Update - The budget in March 2024 increase the VAT registration threshold to £90,000.

What happens when you register for VAT?

Whilst you wait for you VAT number to be issued, you cannot include VAT on your invoices but you can increase your prices so as to cover off the VAT that will be due to HMRC – you will then need to reissue invoices with the correct breakdown on the invoice so that customers can reclaim their VAT.

Once you are registered and have your 9 digit VAT number, you must include this on your invoices and will need to submit a quarterly VAT return to HMRC using appropriate software.
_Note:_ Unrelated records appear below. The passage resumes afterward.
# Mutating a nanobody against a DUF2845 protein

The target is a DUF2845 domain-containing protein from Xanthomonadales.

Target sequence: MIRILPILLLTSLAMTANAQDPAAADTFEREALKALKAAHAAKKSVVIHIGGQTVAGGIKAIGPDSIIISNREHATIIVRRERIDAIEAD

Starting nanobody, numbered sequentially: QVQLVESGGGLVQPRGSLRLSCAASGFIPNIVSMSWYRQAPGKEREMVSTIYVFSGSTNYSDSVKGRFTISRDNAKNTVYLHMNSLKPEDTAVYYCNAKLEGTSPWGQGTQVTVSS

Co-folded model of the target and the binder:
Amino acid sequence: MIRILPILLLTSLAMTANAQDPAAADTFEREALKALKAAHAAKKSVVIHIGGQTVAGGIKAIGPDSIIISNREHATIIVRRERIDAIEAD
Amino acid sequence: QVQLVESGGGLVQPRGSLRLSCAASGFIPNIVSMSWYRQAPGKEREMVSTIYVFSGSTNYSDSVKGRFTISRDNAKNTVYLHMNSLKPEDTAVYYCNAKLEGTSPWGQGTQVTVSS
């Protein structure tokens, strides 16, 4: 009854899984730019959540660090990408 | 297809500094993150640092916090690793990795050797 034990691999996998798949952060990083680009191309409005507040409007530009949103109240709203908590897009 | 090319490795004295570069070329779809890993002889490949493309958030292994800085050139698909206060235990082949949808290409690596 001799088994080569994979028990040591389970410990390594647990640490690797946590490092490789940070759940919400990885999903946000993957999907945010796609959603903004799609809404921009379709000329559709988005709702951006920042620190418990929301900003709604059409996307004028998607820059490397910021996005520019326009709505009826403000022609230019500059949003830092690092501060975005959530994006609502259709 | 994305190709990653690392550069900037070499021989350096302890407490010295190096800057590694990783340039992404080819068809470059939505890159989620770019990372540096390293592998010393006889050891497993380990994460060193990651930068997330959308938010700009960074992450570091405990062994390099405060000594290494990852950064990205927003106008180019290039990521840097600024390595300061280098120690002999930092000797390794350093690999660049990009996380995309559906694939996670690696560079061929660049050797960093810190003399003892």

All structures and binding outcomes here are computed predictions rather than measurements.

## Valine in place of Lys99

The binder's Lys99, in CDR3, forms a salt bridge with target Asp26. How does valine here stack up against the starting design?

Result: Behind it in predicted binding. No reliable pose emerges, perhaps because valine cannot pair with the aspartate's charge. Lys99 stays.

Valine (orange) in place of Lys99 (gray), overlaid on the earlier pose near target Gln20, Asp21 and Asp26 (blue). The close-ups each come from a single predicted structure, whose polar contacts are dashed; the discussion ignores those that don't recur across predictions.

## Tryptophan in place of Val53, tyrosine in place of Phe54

You have one month and a week to submit and pay your VAT each quarter (unless you set up a DD with HMRC and then they take this payment about 1 month and 10 days after the quarter end).

The VAT payable to HMRC is the VAT on the invoices you have raised / sales you have made less the VAT that you can reclaim on your purchases in that period.

Submitting and paying your VAT on time is really important as there are penalties for late submission and late payment. These are now points based and points accumulate and also clear off after a certain period of time. If you want to know more about the penalty regime then you can read about it here https://www.gov.uk/government/collections/vat-penalties-and-interest

If you think you will struggle to pay your VAT bill on time then it is best to speak to HMRC and request a “time to pay arrangement”, you will still pay interest etc on the late payment but being upfront with HMRC and agreeing when payments will be made is always the best plan.

VAT Schemes

There are a few VAT schemes in place that can help simplify how businesses calculate and pay their VAT – they do not alter how you charge VAT to your customers, these are still at the rates detailed above.

Flat Rate Scheme

Under this scheme you pay a set percentage of gross turnover (so VAT inclusive turnover) to HMRC each return rather than VAT on sales less VAT on purchases. You can only use this scheme if you are a small business with annual taxable turnover of £150k or less (excluding VAT). The percentage is set depending on your industry and type of business.

Annual Accounting scheme

If your VAT taxable turnover is £1.35 million or less, you may be eligible for the annual accounting scheme – this is where you submit one VAT return each year instead of one each quarter but you still make advanced payments to HMRC of the VAT based on your last return or on estimates if you are new to VAT. Personally, I think paying based on what is actually due rather than estimates is going to be better for managing your business and there’s a real risk that business records aren’t kept up to date on a timely basis if you only submit one return a year.

Cash Accounting scheme

Again, VAT taxable turnover needs to be £1.35 million or less to be eligible for the cash accounting scheme. Under this scheme you pay the VAT to HMRC when you are paid by your customers rather than when you raise the invoice. If you have very long payment terms this might be of use, but for most businesses you should have been paid by the time the VAT is due to be paid: raise an invoice on the last day of the VAT quarter on 30 day terms and you would be paid at the end of the next month and the VAT would be payable to HMRC one month and a week after the quarter end.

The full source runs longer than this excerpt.